Why the Family Recovery College is Important

Family members and friends often take on the primary role of caring for or supporting their loved ones. Due to the secrecy, shame and stigma of supporting a loved one with an alcohol/drug problem, often there is little acknowledgement or support for those doing the supporting. Many people find themselves experiencing long-term mental health and physical health conditions, often related to the challenges and stress of their caring role. We hope that the Family Recovery College will help students feel empowered to support themselves and their loved ones.

“Gave you food for thought and able to look at things differently”
“I feel that I have benefitted from the recovery aspect and I am now more able to identify my priorities regarding self-care.”  – Students on the 2019 course

What will the course cover?

The course will cover the most up-to-date information and knowledge of drug and alcohol use. We will hear from family and friends who have lived/living experiences. We will run a series of sessions on positive communication based on the CRAFT (Community Reinforcement and Family Training) principles. We will spend time thinking about our self-care and well-being. We will discuss stigma and think about what it means for us, our loved ones and our community.

Our Anti-Discrimination Statement 

The Family Recovery College (FRC) is opposed to discrimination in all its forms, including on the basis of gender, gender identity, sexual orientation, disability, class, appearance, national origin, cultural background, ethnicity or religion/belief.

The FRC believes that all course participants, staff, course advisors, speakers and workshop facilitators have the right to be treated with fairness and respect. We will not tolerate or condone discriminatory behaviour from anyone involved in the college.

We value the cultural and social diversity of the FRC and believe that this diversity is an asset to the college.

I want to join the course!

To find out more information on when a course is starting and how to join, contact either:

Debra Nelson: 07379 830357  or

Tich Watson: 07775 252380 or 

The programme is certificated by Scottish Families as the Scottish Government’s Nationally Commissioned Organisation (NCO) for families affected by addiction. 

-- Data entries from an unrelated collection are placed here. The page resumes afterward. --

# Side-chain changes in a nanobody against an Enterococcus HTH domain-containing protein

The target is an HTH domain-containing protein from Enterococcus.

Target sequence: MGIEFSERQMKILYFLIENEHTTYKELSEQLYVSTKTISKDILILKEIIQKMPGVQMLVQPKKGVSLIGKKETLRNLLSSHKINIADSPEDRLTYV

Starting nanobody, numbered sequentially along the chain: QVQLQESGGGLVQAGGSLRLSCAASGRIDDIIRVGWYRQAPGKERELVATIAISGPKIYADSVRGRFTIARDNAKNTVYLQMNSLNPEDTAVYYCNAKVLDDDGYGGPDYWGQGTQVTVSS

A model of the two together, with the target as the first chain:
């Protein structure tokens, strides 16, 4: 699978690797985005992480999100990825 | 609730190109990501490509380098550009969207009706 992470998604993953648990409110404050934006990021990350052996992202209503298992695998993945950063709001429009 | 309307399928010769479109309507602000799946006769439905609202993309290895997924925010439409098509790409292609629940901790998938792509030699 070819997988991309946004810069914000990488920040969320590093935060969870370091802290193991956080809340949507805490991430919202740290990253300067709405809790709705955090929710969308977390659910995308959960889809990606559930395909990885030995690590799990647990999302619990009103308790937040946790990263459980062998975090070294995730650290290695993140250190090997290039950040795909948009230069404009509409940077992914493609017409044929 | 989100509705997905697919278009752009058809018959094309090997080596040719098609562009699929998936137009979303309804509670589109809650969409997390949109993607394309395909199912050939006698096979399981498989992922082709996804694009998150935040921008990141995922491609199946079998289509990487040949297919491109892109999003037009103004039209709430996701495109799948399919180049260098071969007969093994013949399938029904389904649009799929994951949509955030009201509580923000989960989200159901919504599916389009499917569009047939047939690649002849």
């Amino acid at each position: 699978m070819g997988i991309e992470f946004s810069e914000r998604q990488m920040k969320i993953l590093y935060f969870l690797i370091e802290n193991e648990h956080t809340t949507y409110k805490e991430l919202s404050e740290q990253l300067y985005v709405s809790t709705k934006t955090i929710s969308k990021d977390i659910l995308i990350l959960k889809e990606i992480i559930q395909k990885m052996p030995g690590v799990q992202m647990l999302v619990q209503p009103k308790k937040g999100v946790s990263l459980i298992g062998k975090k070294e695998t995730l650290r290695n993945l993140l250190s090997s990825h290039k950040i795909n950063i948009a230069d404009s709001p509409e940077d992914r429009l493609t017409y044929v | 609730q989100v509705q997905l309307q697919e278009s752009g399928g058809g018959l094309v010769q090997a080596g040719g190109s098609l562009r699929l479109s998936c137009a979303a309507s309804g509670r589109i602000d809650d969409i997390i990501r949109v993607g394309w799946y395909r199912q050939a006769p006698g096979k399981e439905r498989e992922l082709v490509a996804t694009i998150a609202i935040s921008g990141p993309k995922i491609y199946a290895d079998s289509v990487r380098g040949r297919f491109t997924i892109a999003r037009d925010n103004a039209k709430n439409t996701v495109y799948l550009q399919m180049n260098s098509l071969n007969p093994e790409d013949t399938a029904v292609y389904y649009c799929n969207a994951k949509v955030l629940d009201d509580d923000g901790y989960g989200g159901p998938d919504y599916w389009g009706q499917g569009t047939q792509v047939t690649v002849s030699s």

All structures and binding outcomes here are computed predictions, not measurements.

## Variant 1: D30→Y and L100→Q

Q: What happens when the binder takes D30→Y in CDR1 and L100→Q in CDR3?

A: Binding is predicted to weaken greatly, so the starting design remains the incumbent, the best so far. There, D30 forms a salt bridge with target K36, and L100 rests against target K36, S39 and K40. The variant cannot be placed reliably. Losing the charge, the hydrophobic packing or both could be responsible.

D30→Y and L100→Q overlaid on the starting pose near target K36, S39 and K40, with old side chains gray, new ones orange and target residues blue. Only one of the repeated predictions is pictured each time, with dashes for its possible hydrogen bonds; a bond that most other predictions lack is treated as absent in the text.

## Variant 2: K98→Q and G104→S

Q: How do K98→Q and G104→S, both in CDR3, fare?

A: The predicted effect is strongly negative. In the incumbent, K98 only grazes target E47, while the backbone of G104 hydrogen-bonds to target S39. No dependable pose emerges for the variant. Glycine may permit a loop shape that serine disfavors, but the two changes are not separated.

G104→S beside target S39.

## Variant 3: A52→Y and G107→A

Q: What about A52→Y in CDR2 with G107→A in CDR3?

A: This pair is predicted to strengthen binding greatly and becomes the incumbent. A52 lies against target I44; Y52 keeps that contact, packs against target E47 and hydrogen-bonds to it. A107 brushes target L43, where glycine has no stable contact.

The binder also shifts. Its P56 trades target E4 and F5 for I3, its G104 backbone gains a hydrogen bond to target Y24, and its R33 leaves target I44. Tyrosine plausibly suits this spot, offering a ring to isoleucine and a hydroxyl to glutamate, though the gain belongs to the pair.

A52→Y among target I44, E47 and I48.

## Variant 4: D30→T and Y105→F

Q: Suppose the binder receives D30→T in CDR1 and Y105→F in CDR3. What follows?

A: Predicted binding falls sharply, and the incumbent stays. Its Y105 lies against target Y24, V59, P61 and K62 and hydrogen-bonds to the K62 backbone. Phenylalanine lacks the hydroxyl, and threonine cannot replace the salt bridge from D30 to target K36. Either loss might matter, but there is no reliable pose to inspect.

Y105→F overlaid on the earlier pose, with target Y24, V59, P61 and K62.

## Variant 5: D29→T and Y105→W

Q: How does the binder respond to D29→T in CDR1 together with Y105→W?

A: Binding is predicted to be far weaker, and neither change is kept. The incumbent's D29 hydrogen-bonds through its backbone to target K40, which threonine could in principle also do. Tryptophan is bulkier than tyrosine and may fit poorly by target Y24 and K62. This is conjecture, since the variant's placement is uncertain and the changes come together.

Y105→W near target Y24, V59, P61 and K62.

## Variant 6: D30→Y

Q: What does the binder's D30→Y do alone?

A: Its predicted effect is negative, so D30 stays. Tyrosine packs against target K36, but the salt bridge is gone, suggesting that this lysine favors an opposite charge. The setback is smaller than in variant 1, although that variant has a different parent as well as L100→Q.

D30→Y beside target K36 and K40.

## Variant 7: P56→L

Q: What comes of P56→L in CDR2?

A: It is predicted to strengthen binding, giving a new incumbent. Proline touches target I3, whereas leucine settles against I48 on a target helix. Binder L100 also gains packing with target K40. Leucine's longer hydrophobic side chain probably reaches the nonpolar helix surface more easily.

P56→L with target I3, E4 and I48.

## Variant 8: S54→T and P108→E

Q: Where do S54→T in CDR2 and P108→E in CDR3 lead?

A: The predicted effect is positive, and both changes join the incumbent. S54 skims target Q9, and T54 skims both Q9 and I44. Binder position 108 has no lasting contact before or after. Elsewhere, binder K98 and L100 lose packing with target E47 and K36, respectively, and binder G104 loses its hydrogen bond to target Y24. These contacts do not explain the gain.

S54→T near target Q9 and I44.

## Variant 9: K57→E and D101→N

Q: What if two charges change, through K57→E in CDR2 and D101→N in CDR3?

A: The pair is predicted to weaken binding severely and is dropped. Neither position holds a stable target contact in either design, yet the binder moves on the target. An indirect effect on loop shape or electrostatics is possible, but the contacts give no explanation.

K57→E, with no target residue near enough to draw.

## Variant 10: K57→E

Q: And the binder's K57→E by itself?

Developing the Family Recovery College Values 

Imagining and designing the FRC was where we began, and our course advisors discussed values and ideas from their own experiences that communicated their hopes for FRC students:   

self-care, resilience, safety, the wellbeing of students, financial support, ‘we will support you’, building your strength, self-worth, hospitable, it’s not the family member or significant others fault/responsibility, no guilt or shame, hopeful, empathetic, ‘get GP’s on board, ‘education is key’ confidentiality, inclusivity, non-judgemental, helpful, ‘understanding hopes and fears’, funded treatment for every family member, respect, positive, ‘I have choices’, welcoming, ‘normalise family support (stigma)’, supportive, educational, open and frank discussion, ‘get the police involved’, ‘I want them to have joy’. 

And from these course advisors chose five core values: 

Education: to enable people to separate their loved ones from alcohol and/or drug use. 

Inclusion: all people who are affected by someone else’s drug/alcohol use are welcome. We recognise that not everyone has the same story.  

Hope and Positivity: we want students to leave the course with a sense of hope. 

Confidentiality: Participation and information shared will remain private and confidential. 

Non-Judgemental: the FRC is a safe and supportive environment that will challenge the stigma placed on people who use drugs and those that care about them.